Turns out the random variable \(\bar{X}\) is normally distributed no matter what your original distribution was IF \(n\) is large enough… What’s large enough? Rule of thumb is \(n ≥ 30\).
Complete Project 4 on CANVAS.
The purpose of hypothesis testing is to determine whether there is enough statistical evidence in favor of a certain belief, or hypothesis, about a parameter.
Is there statistical evidence, from a random sample of potential customers, to support the hypothesis that more than 10% of the potential customers will purchase a new product?
The manager of a department store is interested in the cost effectiveness of establishing a new billing system for the store’s credit customers. After a careful analysis, she determines that the new system is justified only if the mean monthly account size is more than $170 . The manager wishes to find out if there is sufficient statistical support for this.
The manager takes a random sample of 400 monthly accounts. The sample mean turns out to be $178. Historical data indicate that the standard deviation of monthly accounts is about $65.
Observe that what we are trying to find out is whether or not there is sufficient support for the hypothesis that the mean monthly accounts are “more than $170.” The standard procedure is then to let \(\mu > 170\) be the alternative hypothesis. For this reason, the alternative hypothesis is also often referred to as the research hypothesis.
It follows that the null hypothesis should be defined as \(\mu = 170\). Note that we do not use \(\mu ≤ 170\) as the null hypothesis; this is because the null hypothesis must be precise enough for us to determine a “unique” sampling distribution. The choice \(\mu = 170\) also gives \(H_0\), our favored assumption, the least probability of being rejected.
Thus,
\(H_0 : \mu = 170\)
\(H_1 : \mu > 170\)
where \(H_1\) is what we want to determine and \(H_0\) specifies a single value for the parameter of interest.
Clearly, if the sample mean is “large” relative to 170, i.e., if
\(X > \bar{X_L}\), for a suitably-chosen control limit \(\bar{X_L}\), then we should reject the null hypothesis in favor of the alternative.
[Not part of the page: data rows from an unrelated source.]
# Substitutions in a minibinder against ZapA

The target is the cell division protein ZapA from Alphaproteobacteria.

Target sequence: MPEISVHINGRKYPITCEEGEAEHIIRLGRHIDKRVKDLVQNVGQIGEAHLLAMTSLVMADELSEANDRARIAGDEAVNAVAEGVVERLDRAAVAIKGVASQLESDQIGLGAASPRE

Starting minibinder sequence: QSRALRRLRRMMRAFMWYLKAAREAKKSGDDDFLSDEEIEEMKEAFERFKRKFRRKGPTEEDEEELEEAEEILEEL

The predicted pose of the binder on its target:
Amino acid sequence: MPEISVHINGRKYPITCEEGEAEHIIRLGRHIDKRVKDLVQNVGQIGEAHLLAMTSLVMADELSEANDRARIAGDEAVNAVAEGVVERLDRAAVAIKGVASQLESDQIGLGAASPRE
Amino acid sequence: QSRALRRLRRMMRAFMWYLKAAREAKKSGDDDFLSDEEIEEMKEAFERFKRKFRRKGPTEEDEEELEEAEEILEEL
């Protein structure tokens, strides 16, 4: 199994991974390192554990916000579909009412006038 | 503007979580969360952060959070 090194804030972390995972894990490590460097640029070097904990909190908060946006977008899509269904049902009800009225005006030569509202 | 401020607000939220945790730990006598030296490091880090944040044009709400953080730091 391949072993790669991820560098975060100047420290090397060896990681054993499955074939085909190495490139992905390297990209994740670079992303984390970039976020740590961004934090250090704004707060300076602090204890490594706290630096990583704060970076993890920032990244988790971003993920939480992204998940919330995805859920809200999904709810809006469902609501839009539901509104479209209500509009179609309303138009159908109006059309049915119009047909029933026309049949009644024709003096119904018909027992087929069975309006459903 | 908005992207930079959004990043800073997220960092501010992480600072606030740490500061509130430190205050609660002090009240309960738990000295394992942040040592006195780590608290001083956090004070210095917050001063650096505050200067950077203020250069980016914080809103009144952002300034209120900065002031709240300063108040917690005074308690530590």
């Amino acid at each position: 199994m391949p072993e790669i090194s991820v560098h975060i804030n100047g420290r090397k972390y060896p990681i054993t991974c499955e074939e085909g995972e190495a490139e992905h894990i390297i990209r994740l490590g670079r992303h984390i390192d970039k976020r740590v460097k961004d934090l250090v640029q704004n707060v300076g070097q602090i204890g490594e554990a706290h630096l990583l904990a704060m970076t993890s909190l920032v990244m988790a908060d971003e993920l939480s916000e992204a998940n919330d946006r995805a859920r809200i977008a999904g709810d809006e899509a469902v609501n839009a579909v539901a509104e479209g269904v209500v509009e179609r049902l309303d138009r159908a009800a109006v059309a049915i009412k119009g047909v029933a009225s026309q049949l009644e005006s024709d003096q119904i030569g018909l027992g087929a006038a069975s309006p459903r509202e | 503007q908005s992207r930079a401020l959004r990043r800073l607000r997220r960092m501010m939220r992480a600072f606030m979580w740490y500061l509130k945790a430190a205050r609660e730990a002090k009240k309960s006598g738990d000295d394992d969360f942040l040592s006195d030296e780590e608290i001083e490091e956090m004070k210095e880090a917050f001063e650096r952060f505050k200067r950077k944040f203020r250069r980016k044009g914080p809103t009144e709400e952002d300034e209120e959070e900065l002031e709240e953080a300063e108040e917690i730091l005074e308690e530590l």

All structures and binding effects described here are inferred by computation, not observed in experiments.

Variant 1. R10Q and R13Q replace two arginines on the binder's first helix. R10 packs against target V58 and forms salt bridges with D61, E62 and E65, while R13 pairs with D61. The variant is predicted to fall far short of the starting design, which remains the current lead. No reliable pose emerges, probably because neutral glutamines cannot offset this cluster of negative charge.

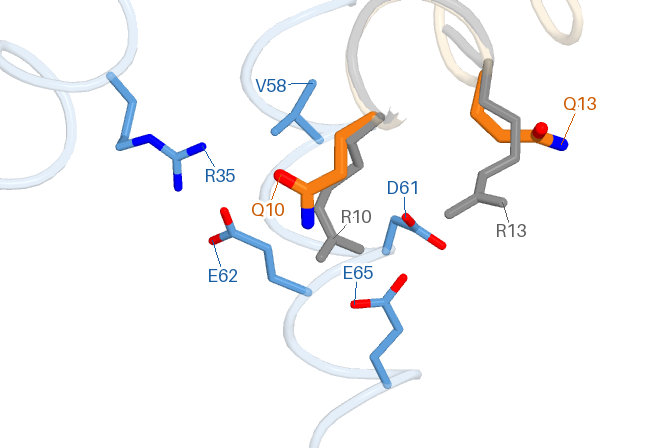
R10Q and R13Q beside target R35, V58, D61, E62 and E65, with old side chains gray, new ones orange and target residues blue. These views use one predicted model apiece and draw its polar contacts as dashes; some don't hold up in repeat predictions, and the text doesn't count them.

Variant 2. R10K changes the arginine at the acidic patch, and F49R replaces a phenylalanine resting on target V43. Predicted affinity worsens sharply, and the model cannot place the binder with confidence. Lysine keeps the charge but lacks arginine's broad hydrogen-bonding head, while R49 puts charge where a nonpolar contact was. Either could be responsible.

Pictorially, this means that for a given \(\alpha\), we wish to find \(\bar{X_L}\), such that:
Fig. 14.1
Formally, from the central limit theorem, we know that if our null hypothesis is true, i.e., if \(\mu = 170\), then
\(P(\bar{X_L} \leq 170 + z_{\alpha}\dfrac{\sigma}{\sqrt{n}})\),
then
\(P(X > \bar{X_L}) = \alpha\) and the rejection region is the interval
$ ({X_L}, )$.
For \(\alpha = 0.05\), we have
\(\bar{X_L}=170 + 1.645 \cdot \dfrac{65}{\sqrt{400}}=175.34.\)
Since the observed sample mean \(\bar{X} = 178\) is greater than 175.34, we reject the null hypothesis in favor of the research hypothesis (which is what we are investigating). In other words, statistical evidence suggests that the installation of the new billing system will be cost effective.